Department of Informatics

Applied research and student projects

Members of Informatics - both staff and students - look for opportunities to put their scientific results, technology and know-how to practical use.

We do this in a number of ways: through externally-funded applied research projects, consultancies, student projects, and start-up and spin-out companies.

Applied research

We have worked with Animazoo Ltd to produce an affordable motion capture suit, suitable for everyday use at home while still providing highly accurate and reactive monitoring of all upper-body movement. This applied research project was funded by Innovate UK, under an initiative to support research and development in the creative industries and facilitate technology transfer from universities to companies.

In another project, we worked on 'digital repatriation' of cultural artefacts, in partnership with researchers at University College London, the British Museum, Brighton Museum & Art Gallery, Glasgow Museums, and institutions in Sierra Leone. We created a digital heritage resource that utilizes social networking technologies to reconnect objects with communities of people who have been displaced from their origins. This research supported the development of the Sierra Leone Heritage website.

Consultancies

We carry out consultancies with companies and organisations as diverse as Motorola, Unilever, the Department of Health, and The Victoria & Albert Museum. For the V&A, we a created a 3D digital reconstruction of the Santa Chiara Church, Chapel and Altar as it was in renaissance Florence, along with a number of interactive experiences that deploy the digital reconstruction.

One of our consultancy contracts contributed to the development of an automatic system for analysing opinion in large amounts of online text, which was deployed by Thomson Reuters.
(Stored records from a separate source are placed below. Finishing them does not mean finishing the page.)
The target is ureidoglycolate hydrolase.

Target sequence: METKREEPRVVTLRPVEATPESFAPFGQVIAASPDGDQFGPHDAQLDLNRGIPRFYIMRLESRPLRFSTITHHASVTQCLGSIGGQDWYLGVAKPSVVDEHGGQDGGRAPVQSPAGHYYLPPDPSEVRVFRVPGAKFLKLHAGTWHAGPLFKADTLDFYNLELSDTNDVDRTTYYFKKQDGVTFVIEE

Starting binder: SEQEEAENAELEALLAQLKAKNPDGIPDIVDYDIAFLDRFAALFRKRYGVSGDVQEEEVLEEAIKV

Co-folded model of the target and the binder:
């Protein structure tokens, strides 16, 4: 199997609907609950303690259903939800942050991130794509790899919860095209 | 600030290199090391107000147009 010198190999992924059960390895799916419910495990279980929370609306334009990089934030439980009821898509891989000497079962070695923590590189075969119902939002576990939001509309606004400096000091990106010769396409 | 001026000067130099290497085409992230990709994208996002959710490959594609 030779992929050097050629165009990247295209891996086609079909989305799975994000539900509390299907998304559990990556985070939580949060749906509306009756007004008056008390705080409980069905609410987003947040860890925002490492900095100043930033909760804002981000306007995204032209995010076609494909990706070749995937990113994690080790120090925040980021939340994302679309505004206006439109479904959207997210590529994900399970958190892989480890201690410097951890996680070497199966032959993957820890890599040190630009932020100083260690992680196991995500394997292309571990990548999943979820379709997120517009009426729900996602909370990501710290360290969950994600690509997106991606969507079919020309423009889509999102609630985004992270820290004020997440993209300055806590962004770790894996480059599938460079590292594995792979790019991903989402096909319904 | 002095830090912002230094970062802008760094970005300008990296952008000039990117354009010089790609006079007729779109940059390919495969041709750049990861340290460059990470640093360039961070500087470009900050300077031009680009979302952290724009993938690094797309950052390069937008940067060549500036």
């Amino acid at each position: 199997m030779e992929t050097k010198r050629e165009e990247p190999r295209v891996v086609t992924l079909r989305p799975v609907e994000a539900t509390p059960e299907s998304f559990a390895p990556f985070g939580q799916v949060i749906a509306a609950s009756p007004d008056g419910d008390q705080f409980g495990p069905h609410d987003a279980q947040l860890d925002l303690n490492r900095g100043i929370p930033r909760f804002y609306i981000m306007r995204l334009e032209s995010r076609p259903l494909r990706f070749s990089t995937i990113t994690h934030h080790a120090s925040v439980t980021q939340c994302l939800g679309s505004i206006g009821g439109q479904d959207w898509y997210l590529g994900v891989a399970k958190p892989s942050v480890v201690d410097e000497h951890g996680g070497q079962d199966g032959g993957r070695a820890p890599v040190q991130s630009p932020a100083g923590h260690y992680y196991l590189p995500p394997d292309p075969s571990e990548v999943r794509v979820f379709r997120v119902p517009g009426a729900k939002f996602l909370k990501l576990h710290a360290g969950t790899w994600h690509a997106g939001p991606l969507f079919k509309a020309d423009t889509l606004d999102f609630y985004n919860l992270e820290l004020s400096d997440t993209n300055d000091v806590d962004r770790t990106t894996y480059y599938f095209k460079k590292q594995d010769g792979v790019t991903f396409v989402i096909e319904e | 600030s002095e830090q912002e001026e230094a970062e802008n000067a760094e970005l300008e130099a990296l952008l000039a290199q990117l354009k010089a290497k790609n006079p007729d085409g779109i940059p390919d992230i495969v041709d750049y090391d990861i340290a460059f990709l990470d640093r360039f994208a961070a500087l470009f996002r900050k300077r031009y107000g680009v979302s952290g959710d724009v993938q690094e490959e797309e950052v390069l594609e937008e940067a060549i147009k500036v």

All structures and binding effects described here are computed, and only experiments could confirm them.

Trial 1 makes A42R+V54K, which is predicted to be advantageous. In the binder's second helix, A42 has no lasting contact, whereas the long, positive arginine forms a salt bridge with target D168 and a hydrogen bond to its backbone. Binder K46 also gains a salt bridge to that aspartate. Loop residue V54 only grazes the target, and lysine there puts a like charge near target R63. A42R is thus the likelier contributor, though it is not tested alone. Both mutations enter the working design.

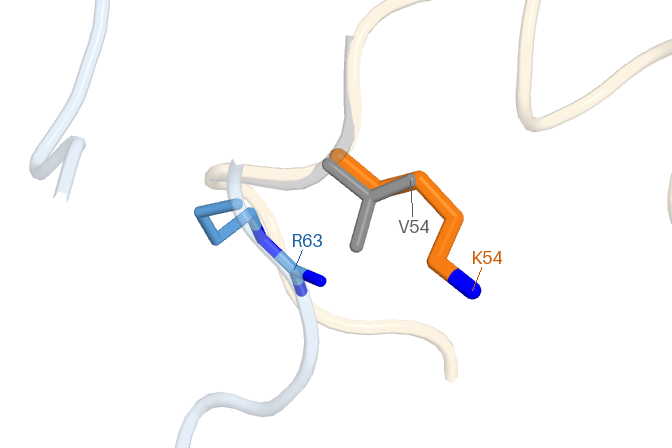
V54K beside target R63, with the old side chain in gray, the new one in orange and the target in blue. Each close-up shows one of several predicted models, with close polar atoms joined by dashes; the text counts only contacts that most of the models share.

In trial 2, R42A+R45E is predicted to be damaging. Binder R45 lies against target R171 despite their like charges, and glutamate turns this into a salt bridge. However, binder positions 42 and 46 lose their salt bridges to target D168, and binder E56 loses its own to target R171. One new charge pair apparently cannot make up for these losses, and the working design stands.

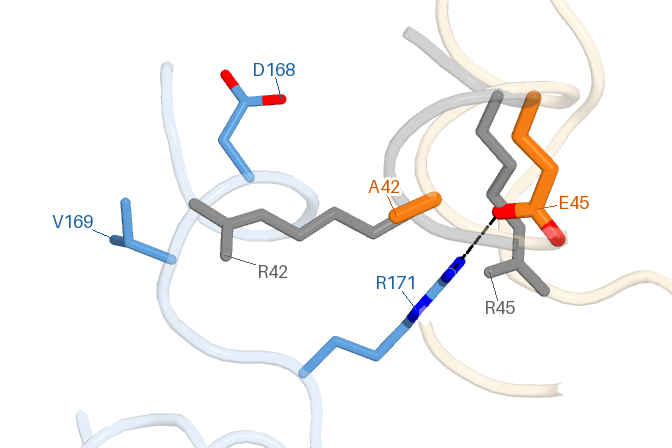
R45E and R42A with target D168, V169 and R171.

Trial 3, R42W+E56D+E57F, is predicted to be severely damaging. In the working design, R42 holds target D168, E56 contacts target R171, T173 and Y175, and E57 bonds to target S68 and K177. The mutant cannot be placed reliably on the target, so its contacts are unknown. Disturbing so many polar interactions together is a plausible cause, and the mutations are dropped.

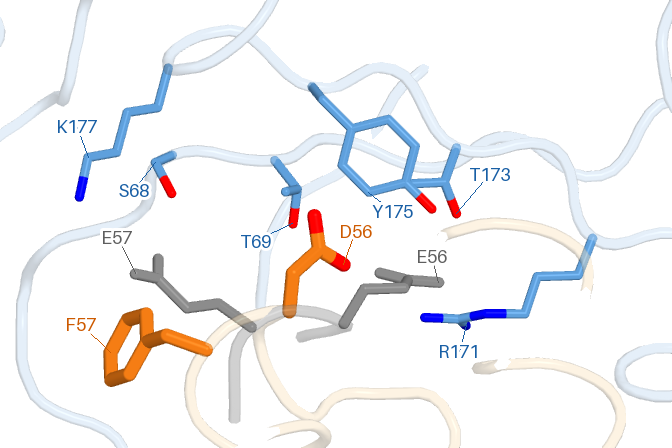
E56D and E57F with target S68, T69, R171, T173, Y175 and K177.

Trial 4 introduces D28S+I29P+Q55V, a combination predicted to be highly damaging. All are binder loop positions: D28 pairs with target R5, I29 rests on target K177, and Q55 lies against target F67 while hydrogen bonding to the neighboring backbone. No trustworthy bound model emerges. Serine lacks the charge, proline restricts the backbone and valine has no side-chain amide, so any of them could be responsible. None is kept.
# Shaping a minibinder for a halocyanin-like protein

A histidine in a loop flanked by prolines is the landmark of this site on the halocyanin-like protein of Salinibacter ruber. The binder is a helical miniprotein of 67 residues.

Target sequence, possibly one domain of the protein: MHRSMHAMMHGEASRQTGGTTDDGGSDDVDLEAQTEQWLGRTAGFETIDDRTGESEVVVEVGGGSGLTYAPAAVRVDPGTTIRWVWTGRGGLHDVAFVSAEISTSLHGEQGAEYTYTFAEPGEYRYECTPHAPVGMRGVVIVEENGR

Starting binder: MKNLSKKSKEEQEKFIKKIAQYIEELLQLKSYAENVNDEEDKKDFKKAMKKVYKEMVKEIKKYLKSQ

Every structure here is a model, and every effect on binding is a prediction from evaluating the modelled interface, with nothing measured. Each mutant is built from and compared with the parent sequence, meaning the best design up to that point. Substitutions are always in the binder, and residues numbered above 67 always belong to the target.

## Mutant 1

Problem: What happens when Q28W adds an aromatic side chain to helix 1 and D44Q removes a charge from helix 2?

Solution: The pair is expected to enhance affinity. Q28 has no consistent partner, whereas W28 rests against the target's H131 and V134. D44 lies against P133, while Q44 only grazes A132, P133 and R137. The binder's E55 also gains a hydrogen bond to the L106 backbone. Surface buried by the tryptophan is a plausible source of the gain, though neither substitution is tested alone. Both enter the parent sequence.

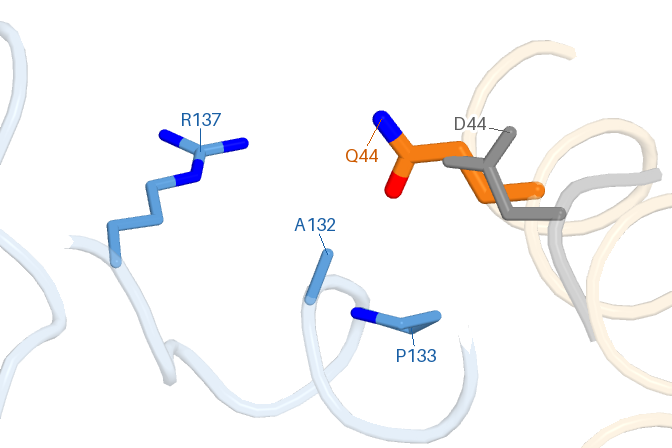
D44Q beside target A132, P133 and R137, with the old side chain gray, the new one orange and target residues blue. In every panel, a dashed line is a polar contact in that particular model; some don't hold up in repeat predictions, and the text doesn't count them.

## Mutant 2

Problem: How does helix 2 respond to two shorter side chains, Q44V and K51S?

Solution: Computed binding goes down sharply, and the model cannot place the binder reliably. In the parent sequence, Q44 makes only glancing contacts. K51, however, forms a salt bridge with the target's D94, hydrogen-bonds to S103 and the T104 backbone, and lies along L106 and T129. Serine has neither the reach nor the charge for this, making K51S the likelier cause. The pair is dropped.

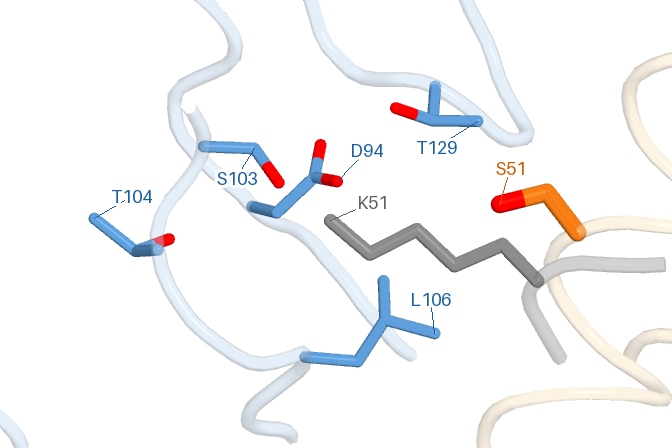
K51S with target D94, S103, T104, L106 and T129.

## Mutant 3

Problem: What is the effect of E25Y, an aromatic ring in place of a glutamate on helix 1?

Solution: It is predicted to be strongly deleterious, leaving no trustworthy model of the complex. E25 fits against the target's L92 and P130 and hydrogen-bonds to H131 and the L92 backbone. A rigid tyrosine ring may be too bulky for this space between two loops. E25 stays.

This allows their customers to analyse news across thousands of companies far more quickly than can be done by humans.

Student projects

We regularly supervise industrially-focussed doctoral projects, funded through studentships. BT and Motorola have contributed doctoral studentships, and a number of other companies and organisations such as the CCFRA (a food research association), Ordnance Survey, Future Platforms, and Vero Technologies have sponsored doctoral students under Industrial CASE schemes.

Industrial Advisory Board members propose project topics and provide supervisory support for MSc and final-year undergraduate projects.